# WORK TASK
Lines from the start of the data through the line containing "This is the" must be given again exactly. Leave the others out.

DATA RECORDS section start

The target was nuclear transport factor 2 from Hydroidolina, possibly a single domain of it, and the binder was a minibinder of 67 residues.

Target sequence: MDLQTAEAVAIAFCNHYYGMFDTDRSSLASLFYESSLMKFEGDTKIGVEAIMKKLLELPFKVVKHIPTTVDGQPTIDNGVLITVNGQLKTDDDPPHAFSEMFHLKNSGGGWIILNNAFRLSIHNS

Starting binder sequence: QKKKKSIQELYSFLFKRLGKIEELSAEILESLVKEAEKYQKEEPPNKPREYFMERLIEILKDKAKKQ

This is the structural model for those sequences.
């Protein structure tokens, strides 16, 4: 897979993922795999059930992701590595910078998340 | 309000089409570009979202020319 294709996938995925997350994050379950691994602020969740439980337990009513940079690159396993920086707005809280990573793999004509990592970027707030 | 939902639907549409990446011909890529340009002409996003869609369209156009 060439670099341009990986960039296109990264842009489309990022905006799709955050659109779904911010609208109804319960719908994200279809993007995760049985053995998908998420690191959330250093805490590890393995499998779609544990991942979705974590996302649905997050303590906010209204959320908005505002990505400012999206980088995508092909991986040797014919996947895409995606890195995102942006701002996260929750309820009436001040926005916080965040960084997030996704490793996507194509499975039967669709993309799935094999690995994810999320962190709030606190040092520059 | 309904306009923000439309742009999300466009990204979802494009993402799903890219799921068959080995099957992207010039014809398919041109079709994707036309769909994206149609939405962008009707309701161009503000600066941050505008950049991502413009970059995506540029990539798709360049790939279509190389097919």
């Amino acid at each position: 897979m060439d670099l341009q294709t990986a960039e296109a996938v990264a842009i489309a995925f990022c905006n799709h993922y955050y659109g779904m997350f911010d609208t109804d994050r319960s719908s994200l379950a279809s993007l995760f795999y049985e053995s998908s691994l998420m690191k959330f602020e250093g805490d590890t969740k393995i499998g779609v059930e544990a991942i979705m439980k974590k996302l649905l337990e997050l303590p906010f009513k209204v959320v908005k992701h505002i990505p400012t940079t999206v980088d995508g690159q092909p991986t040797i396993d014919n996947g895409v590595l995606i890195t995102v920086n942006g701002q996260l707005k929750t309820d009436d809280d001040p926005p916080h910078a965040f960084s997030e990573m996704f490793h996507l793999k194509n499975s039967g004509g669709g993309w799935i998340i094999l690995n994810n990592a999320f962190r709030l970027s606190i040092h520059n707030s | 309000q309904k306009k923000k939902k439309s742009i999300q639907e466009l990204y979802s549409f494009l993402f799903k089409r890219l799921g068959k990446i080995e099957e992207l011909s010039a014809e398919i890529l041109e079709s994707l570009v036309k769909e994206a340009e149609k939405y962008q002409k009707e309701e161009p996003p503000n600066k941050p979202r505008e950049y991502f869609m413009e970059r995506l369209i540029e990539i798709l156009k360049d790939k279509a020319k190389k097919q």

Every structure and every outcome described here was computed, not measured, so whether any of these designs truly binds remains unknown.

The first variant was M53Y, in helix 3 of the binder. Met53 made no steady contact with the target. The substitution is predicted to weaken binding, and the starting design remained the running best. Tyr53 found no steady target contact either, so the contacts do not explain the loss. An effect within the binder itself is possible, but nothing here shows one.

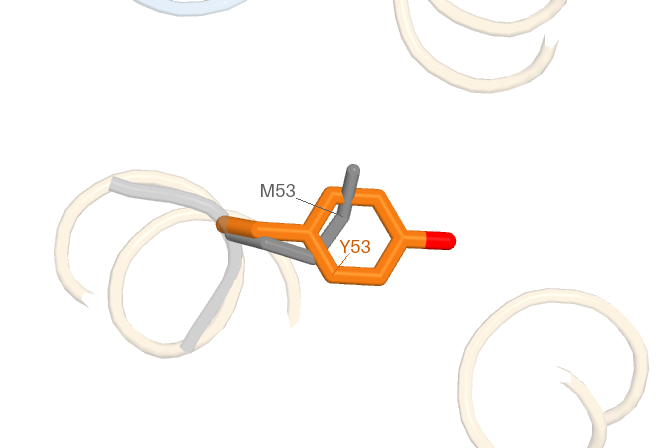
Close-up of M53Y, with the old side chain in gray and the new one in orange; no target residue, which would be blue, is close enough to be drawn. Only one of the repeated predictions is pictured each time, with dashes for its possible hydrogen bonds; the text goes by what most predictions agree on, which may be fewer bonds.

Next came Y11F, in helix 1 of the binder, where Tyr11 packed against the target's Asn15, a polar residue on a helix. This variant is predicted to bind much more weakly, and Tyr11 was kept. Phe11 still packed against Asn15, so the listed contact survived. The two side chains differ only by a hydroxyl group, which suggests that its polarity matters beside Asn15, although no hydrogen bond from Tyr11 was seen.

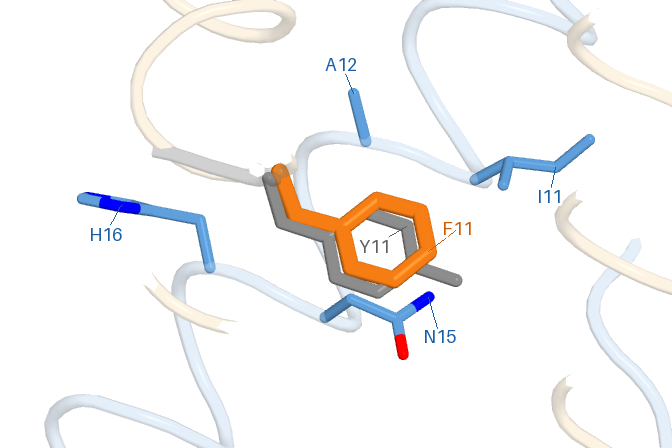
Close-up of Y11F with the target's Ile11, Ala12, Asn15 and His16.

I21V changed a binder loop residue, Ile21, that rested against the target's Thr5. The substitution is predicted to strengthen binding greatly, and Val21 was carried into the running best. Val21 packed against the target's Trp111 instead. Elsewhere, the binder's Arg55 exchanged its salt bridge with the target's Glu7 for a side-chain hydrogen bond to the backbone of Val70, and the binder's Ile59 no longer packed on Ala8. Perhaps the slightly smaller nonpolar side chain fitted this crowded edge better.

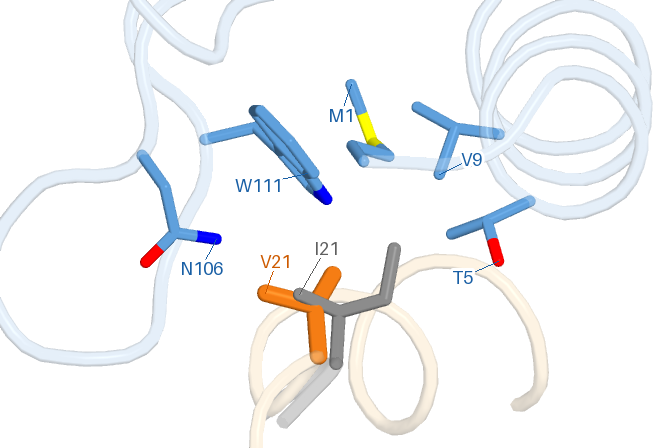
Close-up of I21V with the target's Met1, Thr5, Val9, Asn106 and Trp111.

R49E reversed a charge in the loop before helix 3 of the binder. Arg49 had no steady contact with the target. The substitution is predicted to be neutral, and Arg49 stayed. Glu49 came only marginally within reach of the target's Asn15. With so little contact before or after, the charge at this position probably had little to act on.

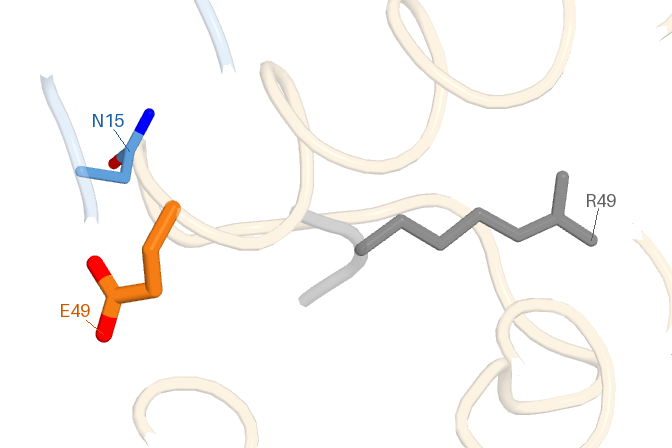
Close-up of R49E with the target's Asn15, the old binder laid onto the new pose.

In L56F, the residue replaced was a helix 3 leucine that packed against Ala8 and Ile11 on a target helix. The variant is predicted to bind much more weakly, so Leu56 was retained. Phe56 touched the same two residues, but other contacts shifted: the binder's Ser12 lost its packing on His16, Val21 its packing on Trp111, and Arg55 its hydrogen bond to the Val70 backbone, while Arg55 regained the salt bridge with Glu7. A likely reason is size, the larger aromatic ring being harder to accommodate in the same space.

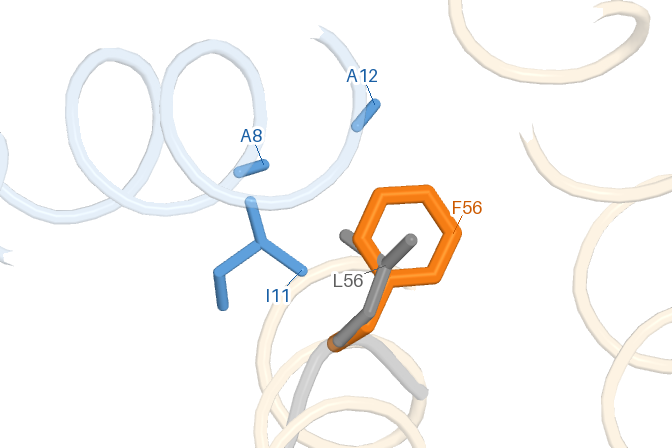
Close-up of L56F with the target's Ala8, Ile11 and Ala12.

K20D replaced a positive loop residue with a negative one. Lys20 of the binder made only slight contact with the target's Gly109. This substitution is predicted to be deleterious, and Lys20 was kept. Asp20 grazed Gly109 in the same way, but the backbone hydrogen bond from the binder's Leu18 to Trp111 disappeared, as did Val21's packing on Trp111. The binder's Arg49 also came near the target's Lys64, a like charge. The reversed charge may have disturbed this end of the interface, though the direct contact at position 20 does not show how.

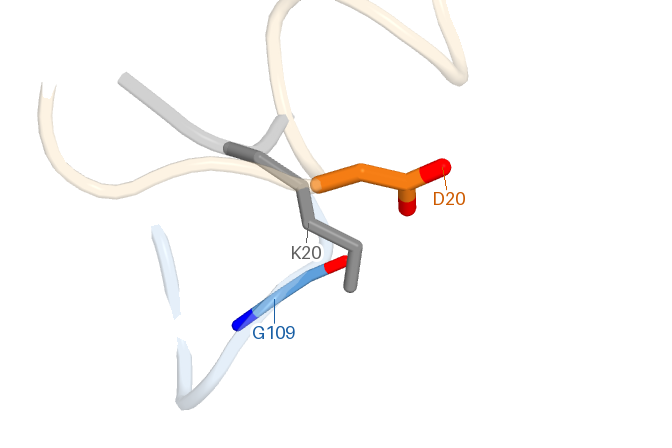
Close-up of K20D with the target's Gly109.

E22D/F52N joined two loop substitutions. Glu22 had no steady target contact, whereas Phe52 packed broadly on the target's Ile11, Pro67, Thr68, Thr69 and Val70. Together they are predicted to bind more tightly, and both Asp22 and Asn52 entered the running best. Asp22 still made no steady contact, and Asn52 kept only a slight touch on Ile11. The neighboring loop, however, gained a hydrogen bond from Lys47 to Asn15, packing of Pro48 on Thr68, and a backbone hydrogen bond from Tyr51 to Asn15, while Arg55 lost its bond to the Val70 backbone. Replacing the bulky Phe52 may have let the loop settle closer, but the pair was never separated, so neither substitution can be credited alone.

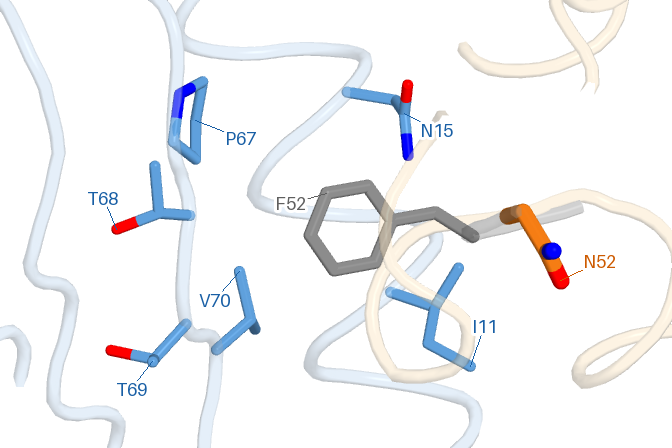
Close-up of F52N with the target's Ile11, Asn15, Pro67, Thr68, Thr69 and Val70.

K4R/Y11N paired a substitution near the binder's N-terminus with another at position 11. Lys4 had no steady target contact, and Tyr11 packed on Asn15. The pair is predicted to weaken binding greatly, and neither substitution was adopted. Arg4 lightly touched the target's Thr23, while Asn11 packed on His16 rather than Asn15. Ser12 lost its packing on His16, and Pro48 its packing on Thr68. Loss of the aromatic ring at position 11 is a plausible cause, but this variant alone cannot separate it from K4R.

DATA RECORDS section end

# REPLY
The target was nuclear transport factor 2 from Hydroidolina, possibly a single domain of it, and the binder was a minibinder of 67 residues.

Target sequence: MDLQTAEAVAIAFCNHYYGMFDTDRSSLASLFYESSLMKFEGDTKIGVEAIMKKLLELPFKVVKHIPTTVDGQPTIDNGVLITVNGQLKTDDDPPHAFSEMFHLKNSGGGWIILNNAFRLSIHNS

Starting binder sequence: QKKKKSIQELYSFLFKRLGKIEELSAEILESLVKEAEKYQKEEPPNKPREYFMERLIEILKDKAKKQ

This is the structural model for those sequences.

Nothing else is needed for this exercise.